Menurut ketentuan pasal 1 angka 1 UU Nomor 21 Tahun 2008 tentang Perbankan Syariah dapat diketahui bahwa perbankan syariah adalah segala sesuatu yang menyangkut tentang Bank Syariah dan Unit Usaha Syariah, mencakup kelembagaan, kegiatan usaha, serta cara dan proses dalam melaksanakan kegiatan usahanya.
Hal itu paparkan oleh Muhammad Hafidh, SH, M.Kn (Notaris — PPAT) dalam Kuliah Umum “Notaris dan Perbankan Syariah” yang berlangsung di Conference Hall Universitas Narotama, Sabtu (31/5). Kulliah umum tersebut diselenggarakan program studi Magister Kenotariatan Universitas Narotama.

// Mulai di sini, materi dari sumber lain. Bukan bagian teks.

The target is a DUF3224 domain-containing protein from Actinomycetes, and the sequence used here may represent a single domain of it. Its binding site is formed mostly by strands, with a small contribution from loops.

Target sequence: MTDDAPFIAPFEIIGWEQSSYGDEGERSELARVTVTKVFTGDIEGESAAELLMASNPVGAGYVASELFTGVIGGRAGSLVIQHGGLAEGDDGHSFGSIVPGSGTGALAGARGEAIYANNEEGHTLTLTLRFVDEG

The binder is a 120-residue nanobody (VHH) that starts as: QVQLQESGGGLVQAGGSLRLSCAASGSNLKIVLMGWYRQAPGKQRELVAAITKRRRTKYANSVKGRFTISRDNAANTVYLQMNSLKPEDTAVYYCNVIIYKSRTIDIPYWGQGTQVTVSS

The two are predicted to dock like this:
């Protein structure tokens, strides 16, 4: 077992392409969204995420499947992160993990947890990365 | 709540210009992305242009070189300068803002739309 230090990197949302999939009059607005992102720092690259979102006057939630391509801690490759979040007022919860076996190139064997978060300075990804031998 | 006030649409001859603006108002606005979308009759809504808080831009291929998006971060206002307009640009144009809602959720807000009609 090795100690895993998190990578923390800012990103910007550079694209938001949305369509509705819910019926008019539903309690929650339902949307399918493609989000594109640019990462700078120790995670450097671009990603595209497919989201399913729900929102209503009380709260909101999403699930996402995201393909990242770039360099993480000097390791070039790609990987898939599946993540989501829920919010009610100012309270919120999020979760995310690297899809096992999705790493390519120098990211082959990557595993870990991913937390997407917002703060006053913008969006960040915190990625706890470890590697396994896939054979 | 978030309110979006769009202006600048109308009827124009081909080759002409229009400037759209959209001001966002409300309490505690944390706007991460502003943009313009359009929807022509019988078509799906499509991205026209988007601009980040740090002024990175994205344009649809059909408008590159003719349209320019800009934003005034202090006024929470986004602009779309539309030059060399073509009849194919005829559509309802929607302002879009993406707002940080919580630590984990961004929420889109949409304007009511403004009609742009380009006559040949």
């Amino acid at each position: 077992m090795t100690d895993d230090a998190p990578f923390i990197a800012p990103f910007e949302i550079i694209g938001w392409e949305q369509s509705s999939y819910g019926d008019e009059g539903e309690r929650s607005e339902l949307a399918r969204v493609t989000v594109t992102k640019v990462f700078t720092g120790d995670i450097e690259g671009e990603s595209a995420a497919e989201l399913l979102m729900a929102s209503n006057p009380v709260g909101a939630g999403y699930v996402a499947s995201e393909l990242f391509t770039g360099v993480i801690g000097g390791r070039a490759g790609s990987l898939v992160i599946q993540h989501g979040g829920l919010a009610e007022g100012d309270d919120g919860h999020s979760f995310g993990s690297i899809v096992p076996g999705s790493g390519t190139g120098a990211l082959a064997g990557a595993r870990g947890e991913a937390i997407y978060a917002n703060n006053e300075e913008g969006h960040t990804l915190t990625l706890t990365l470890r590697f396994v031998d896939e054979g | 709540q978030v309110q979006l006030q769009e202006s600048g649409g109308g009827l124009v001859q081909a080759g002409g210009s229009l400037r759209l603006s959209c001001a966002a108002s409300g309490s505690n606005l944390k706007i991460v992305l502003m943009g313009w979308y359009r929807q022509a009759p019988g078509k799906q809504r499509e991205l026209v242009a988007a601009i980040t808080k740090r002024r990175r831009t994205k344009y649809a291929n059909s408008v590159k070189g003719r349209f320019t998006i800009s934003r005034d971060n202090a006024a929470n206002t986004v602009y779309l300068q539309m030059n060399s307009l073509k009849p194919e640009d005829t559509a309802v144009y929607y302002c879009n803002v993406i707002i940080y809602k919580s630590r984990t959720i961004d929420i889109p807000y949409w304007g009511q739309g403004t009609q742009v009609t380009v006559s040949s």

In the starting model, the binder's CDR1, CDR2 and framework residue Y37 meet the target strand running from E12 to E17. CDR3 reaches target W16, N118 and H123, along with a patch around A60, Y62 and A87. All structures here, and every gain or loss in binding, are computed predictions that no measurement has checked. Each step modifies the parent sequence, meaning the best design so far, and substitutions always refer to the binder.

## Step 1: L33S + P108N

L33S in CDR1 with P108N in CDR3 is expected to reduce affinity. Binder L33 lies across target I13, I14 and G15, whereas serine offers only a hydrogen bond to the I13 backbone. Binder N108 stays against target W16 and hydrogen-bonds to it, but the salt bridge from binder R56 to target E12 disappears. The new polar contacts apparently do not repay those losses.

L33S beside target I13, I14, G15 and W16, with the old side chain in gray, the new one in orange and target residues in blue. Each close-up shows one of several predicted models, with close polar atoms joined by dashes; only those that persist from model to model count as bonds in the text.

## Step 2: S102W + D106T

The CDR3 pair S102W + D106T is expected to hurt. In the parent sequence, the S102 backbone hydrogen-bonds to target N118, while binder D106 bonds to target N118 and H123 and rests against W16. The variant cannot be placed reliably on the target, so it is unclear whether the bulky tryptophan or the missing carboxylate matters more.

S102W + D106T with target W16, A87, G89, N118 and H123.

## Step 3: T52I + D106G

Muhammad Hafidh mengatakan, prinsip syariah dalam hal ini merupakan hukum Islam dalam kegiatan pernbankan yang berdasarkan fatwa yang dikeluarkan oleh lembaga yang memiliki kewenangan dalam penetapan fatwa di bidang syariah. Salah satu prinsip hukum Islam yang sangat berkaitan dengan hal tersebut adalah mengenai bunga bank. Sebagaimana diketahui bahwa pada sistem perbankan konvensional dikenal adanya istilah bunga atau interest.
“Sementara dalam agama Islam, bunga bank tersebut dapat dikategorikan sebagai riba yang merupakan suatu hal yang dilarang,” kata Muhammad Hafidh.
Terkait peran dari Notaris dalam perbankan syariah, lanjut Muhammad Hafidh, maka Notaris berwenang membuat akad dalam produk perbankan syariah yang dilakukan oleh nasabah dan pihak bank syariah. Dalam membuat akad tersebut, maka Notaris tidak hanya mengacu pada ketentuan dalam syarat syahnya perjanjian yang diatur dalam Pasal 1320 KUHPerdata, namun juga dapat memberikan keadilan bagi nasabah. Salah satu akad perbankan syariah yang dibuat oleh Notaris adalah akad murabahah. [ger]
Foto: Kuliah Umum “Notaris dan Perbankan Syariah” yang berlangsung di Conference Hall Universitas Narotama, Sabtu (31/5).